In their article titled Youth and children’s orchestras: analysis of the educational experience and some reflections from the field of lifelong guidance and counseling, Valenzuela and colleagues describe and discuss a socio-educational orchestra program experience of a group of socially vulnerable teenagers stressing that it promotes a better elaboration of future expectations and valued life paths, as well as facilitates students’ decent career construction through nonformal educational interventions. In the contribution, Guidance and education: Analysis of young peoples’ discontinuous school pathways: The guidance-oriented approach of educational institutions Gabriela Aisenson and colleagues presents the results of a study about the educational paths of unskilled workers in Argentina identifying the factors that had a negative impact on these paths. The article Decent work in Poland: A preliminary study. Suggestions for educational and counseling practice by Violetta Drabik-Podgórna and Marek Podgórna shares an analysis of how the notion of decent work is understood and conceptualized in the specific social, political, economic, and cultural Polish context. To conclude and grounded on the three guiding principles of social justice, decent work, and sustainable development, Emily Carosin and colleagues, in their article, a Developing lifelong guidance and counseling prospective by addressing individual and collective experience of humanness, humanity and the world identify spaces for social transformation that can build lifelong guidance knowledge and skills while fostering individual and collective identities.

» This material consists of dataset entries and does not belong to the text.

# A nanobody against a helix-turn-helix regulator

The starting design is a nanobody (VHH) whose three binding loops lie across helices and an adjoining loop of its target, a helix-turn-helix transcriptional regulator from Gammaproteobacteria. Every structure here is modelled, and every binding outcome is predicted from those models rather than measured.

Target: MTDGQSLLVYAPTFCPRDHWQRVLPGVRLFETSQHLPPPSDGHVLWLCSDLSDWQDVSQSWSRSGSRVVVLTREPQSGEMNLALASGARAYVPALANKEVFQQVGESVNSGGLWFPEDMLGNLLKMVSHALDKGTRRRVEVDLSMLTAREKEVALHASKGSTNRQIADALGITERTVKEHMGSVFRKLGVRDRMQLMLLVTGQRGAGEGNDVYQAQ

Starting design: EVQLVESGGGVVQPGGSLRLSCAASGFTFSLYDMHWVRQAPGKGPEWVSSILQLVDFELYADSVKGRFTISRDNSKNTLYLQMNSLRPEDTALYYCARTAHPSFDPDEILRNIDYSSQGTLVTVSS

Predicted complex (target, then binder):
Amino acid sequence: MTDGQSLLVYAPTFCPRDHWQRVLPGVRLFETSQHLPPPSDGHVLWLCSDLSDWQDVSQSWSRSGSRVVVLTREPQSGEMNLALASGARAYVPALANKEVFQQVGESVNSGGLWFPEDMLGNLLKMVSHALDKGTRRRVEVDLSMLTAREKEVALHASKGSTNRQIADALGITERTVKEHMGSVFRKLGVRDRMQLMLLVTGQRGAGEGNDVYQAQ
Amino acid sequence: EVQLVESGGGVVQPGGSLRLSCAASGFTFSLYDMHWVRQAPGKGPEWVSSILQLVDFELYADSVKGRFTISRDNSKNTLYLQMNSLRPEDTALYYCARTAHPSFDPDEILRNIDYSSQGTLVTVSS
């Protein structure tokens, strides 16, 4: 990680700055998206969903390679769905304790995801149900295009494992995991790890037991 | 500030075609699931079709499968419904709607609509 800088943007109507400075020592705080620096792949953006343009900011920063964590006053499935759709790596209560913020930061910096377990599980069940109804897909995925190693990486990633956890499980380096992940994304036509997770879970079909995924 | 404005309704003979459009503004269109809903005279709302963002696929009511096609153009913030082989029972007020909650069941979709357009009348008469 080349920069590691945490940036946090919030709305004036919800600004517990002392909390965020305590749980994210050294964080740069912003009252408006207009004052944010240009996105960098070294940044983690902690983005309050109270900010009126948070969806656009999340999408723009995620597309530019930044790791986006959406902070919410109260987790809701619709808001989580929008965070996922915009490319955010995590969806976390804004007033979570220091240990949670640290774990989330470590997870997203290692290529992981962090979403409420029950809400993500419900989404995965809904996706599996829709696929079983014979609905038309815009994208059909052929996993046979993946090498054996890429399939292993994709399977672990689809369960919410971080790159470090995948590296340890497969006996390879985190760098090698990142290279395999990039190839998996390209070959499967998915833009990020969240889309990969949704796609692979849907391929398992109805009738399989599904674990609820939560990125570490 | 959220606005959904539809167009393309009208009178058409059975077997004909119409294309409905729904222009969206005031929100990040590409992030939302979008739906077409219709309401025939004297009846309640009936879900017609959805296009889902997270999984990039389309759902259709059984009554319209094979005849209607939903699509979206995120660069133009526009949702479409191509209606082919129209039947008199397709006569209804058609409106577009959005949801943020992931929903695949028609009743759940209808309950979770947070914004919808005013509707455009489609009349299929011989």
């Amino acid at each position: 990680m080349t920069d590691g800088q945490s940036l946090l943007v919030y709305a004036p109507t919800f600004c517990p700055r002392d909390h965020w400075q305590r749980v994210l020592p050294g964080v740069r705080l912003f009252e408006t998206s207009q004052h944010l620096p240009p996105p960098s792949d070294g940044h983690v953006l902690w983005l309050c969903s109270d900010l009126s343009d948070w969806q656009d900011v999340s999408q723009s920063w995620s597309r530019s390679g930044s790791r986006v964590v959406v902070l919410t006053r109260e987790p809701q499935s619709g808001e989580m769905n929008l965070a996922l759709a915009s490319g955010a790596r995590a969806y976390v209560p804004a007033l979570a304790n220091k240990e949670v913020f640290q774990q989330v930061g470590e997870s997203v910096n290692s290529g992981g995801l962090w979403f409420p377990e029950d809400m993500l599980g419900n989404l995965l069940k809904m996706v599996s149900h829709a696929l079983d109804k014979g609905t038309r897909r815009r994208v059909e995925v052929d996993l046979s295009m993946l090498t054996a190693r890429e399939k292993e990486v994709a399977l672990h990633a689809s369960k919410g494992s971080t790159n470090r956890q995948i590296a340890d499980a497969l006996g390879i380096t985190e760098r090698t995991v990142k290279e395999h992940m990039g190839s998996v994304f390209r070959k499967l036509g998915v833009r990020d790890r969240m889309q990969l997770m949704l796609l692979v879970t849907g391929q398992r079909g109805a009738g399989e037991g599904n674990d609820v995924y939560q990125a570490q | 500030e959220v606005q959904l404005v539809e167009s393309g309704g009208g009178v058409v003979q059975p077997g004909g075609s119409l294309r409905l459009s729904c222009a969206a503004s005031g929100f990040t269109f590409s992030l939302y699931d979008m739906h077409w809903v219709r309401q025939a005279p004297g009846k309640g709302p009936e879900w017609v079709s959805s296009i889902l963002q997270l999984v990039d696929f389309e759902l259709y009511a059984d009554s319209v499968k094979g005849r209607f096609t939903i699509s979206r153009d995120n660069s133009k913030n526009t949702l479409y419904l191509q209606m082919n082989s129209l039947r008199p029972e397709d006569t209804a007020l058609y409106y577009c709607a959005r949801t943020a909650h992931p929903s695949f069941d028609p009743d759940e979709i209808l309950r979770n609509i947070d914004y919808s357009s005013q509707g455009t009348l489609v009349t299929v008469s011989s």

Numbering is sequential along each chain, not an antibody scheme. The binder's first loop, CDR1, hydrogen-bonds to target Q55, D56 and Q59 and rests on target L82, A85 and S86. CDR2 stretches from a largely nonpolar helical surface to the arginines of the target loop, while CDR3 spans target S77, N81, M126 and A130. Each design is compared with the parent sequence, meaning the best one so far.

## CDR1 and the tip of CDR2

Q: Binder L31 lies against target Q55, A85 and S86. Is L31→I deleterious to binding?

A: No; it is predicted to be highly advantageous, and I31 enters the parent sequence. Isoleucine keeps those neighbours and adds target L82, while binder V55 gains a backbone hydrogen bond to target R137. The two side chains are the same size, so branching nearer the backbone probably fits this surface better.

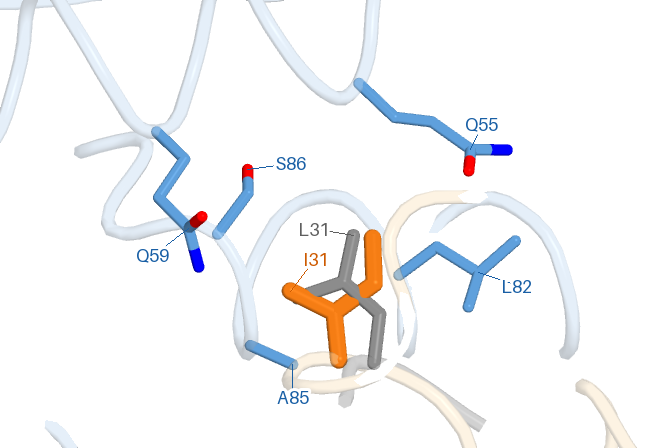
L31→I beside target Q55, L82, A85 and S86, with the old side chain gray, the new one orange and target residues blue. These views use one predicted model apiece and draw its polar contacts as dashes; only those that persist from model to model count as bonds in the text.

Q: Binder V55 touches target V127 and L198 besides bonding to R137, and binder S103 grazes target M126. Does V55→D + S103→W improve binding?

Each article in the special section opens the space for discussion on new questions in the sustainable development debate around access to decent work and decent life for all, such as What do interventions in career counseling and education aim to achieve? Who benefits from them and who is left out? Which inequalities in access to resources can we observe in a given context, how are these inequalities problematic, and what are the personal, social or systemic factors driving them? How do we broaden the discourse to include individuals and groups that are not traditionally attended to in career guidance and counseling? What would it look like to expand the discussion to include individual and group development frameworks from different contexts? What strategies would promote the construction of decent work trajectories? In summary, what should be the role of career guidance and counseling in building fairer and more caring societies?

We hope that engaging with the articles and addressing these questions will provide researchers, practitioners, and policymakers with insights to develop innovative practices in Life Design interventions and reform policies to support a socially just sustainable development that would have much to contribute to the United Nations 2030 Sustainable Development agenda of “transforming our world” (United Nations, 2015).